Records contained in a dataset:

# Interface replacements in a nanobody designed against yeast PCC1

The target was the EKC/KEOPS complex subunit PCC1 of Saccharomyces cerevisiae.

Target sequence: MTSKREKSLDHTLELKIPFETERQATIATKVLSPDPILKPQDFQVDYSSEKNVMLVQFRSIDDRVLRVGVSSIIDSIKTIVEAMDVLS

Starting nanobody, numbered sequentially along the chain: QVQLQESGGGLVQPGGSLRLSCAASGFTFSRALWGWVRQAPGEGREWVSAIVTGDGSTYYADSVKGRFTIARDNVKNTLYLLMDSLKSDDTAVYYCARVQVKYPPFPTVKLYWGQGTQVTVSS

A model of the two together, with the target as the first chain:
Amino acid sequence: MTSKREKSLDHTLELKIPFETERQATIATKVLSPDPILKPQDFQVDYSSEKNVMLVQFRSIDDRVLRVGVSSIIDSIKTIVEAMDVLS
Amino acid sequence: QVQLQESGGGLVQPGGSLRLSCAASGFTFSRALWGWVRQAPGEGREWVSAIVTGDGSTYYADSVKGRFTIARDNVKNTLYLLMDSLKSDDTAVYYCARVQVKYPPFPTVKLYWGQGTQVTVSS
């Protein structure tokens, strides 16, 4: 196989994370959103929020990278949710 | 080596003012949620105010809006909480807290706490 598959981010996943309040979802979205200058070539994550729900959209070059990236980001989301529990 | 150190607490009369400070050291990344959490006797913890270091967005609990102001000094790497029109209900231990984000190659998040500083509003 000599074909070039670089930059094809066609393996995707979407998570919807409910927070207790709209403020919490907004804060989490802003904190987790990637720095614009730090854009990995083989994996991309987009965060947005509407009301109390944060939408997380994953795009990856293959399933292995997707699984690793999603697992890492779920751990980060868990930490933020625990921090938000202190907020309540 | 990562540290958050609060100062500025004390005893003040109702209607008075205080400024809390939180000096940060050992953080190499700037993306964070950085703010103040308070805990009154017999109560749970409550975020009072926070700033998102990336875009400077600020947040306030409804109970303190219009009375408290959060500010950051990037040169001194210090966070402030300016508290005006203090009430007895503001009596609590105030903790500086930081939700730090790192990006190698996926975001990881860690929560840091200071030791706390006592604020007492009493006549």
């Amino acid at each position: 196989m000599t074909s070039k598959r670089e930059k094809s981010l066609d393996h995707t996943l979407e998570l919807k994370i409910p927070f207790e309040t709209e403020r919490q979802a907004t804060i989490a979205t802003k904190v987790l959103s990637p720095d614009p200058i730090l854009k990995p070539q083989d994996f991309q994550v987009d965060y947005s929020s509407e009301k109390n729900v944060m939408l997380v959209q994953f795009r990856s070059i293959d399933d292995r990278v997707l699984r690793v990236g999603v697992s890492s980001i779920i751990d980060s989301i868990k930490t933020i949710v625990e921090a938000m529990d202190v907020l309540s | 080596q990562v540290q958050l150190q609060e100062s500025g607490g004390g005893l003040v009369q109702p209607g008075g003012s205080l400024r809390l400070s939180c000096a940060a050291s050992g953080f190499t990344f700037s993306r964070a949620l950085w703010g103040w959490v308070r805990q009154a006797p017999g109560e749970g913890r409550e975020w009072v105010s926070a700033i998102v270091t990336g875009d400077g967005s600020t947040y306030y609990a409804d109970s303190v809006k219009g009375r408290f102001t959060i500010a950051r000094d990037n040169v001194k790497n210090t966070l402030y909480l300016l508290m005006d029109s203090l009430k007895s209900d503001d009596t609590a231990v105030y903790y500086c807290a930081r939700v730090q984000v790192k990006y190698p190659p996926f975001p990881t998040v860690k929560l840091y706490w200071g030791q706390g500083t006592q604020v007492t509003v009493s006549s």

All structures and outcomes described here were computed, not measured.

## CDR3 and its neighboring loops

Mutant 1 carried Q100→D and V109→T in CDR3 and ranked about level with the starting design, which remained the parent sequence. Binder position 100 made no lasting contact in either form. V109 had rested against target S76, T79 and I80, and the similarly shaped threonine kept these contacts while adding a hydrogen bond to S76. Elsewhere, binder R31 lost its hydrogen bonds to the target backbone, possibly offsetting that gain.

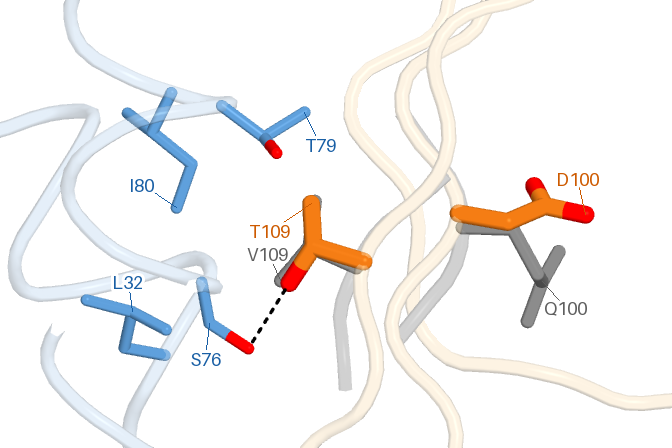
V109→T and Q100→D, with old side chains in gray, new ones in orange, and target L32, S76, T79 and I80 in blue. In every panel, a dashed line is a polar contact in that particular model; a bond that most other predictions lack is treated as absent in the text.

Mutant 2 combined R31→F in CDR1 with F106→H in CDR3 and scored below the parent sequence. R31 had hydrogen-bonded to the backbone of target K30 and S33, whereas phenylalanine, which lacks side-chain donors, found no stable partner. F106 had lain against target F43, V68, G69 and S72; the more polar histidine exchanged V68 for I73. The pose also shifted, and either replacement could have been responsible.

- _What is expected_
Your answer is the exact run of lines above from the one with "## CDR3 and its neighboring loops" through the one with "V109→T and Q100→D, with", both ends included, minus any picture.

- _Result for this exercise_
## CDR3 and its neighboring loops

Mutant 1 carried Q100→D and V109→T in CDR3 and ranked about level with the starting design, which remained the parent sequence. Binder position 100 made no lasting contact in either form. V109 had rested against target S76, T79 and I80, and the similarly shaped threonine kept these contacts while adding a hydrogen bond to S76. Elsewhere, binder R31 lost its hydrogen bonds to the target backbone, possibly offsetting that gain.

V109→T and Q100→D, with old side chains in gray, new ones in orange, and target L32, S76, T79 and I80 in blue. In every panel, a dashed line is a polar contact in that particular model; a bond that most other predictions lack is treated as absent in the text.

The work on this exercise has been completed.